DSCN0972DSCN0973DSCN0974DSCN0977DSCN0978DSCN0979

Also, and on a more serious note, my site mate John is extremely passionate about the trafficking in persons (TIP) program that Peace Corps is running here, and with good reason. Mongolia has, in his words, “a perfect storm” of attributes that make it a prime target for modern slavery. It possesses open, visa-free borders with China and Russia, a welcoming, unassuming, and adoptive culture that wouldn’t think twice about sending a daughter away to work with a distant relation, and particularly strong young men and attractive young women. Choibalsan in particular is at a major crossroads leading to China and Russia, from which slaves can be whisked to the corners of the world without much notice. I cannot wait to begin seminars at my school about this, and am thankful that I have John, virtually an expert on the subject, in the apartment block next to mine.

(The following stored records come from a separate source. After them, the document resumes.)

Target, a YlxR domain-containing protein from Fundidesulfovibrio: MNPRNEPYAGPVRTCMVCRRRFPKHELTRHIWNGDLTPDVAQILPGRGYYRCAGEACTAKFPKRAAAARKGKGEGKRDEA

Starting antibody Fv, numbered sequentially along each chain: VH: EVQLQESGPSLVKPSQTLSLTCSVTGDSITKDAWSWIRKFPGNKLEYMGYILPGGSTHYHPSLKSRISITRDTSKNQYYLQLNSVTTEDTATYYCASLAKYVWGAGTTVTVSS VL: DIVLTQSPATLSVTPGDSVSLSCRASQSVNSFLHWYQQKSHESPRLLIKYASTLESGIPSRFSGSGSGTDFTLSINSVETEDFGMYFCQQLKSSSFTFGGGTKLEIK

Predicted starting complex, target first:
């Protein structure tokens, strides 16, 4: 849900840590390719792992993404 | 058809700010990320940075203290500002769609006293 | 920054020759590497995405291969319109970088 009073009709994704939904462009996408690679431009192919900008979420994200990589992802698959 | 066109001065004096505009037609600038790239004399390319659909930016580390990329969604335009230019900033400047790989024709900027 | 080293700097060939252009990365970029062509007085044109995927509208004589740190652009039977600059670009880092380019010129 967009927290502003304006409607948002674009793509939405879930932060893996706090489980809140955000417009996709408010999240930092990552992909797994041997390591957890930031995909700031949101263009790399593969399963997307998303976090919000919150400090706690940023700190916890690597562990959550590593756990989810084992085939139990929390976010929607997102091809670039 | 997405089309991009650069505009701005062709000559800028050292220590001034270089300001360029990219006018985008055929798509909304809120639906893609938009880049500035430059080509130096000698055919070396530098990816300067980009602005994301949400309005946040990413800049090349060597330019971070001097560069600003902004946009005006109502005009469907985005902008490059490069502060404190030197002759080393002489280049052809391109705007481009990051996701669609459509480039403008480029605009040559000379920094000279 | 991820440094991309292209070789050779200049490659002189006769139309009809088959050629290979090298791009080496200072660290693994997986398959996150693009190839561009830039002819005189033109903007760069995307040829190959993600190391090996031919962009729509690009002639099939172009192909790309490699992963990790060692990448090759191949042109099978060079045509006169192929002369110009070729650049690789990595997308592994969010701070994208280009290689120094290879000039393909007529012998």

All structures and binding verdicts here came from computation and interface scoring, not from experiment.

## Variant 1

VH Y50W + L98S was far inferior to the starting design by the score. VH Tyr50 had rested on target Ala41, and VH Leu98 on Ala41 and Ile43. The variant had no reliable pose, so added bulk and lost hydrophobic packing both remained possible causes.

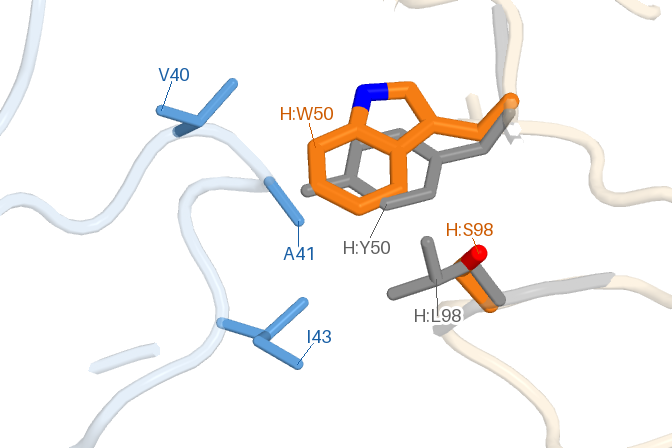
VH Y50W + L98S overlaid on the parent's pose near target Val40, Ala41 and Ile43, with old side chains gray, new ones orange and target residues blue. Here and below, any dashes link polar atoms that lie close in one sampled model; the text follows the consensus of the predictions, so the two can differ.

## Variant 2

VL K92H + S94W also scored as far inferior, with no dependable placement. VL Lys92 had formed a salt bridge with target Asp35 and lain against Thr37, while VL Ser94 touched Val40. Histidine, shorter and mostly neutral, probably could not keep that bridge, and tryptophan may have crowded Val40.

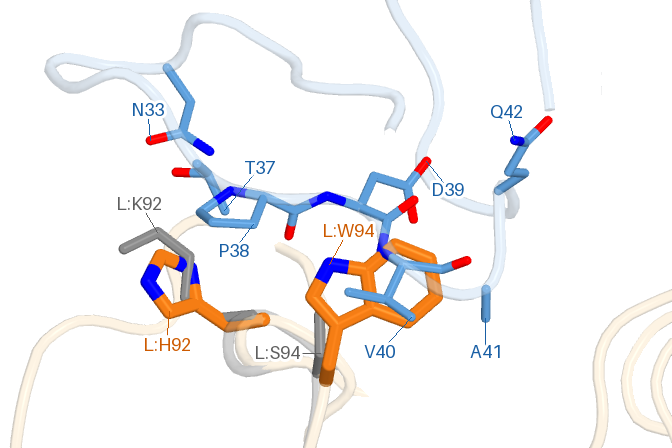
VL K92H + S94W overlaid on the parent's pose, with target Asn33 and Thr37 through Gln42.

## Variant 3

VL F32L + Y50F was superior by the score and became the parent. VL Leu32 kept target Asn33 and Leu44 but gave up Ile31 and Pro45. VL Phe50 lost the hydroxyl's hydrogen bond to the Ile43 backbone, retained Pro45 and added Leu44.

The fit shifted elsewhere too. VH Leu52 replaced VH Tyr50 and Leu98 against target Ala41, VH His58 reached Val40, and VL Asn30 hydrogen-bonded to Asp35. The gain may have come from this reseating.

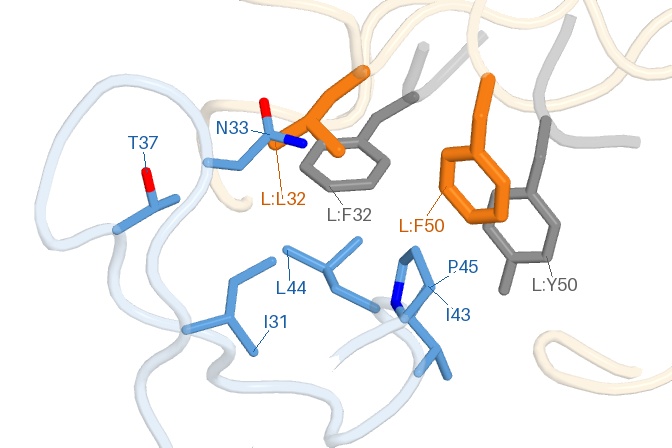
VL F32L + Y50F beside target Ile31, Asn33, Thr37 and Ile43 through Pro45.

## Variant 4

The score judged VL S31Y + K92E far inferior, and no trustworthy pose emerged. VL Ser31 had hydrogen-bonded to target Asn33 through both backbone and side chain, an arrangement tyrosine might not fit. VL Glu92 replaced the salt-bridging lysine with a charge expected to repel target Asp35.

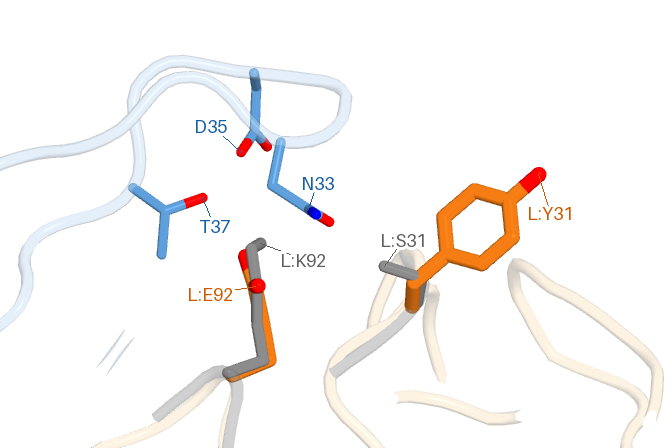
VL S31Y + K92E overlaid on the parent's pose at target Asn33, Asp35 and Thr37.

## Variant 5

Being so lucky in my placement does occasionally give me a pang for the romance of living in a ger, and lighting a fire in my tiny stove every day in order to survive. Being in the East, which to be fair, is a moonscape, will occasionally make me yearn for the verdant backdrops of the Center, North, or West. Being so fortunate with the friends that I have here very occasionally makes me wonder who I would become if I were to spend two years living a hundred kilometers from the next native English speaker. Hard on the heels of any of these thoughts is the realization that I have clearly been placed at a site where, with a little effort, but not too much difficulty, I will be able to make a gargantuan difference in the lives of quite a few people. And I suppose that that’s the whole point, isn’t it?


All right, I have stayed up more than late enough writing all of this. I get up at six AM here in order to get to school on time to prepare for class! Those of you who knew me in college should be shaking your heads in bewildered disbelief at this point. For those of you who read this all the way through, I’m impressed. Thank you. Good morning America, good night Mongolia, and good luck to all of you.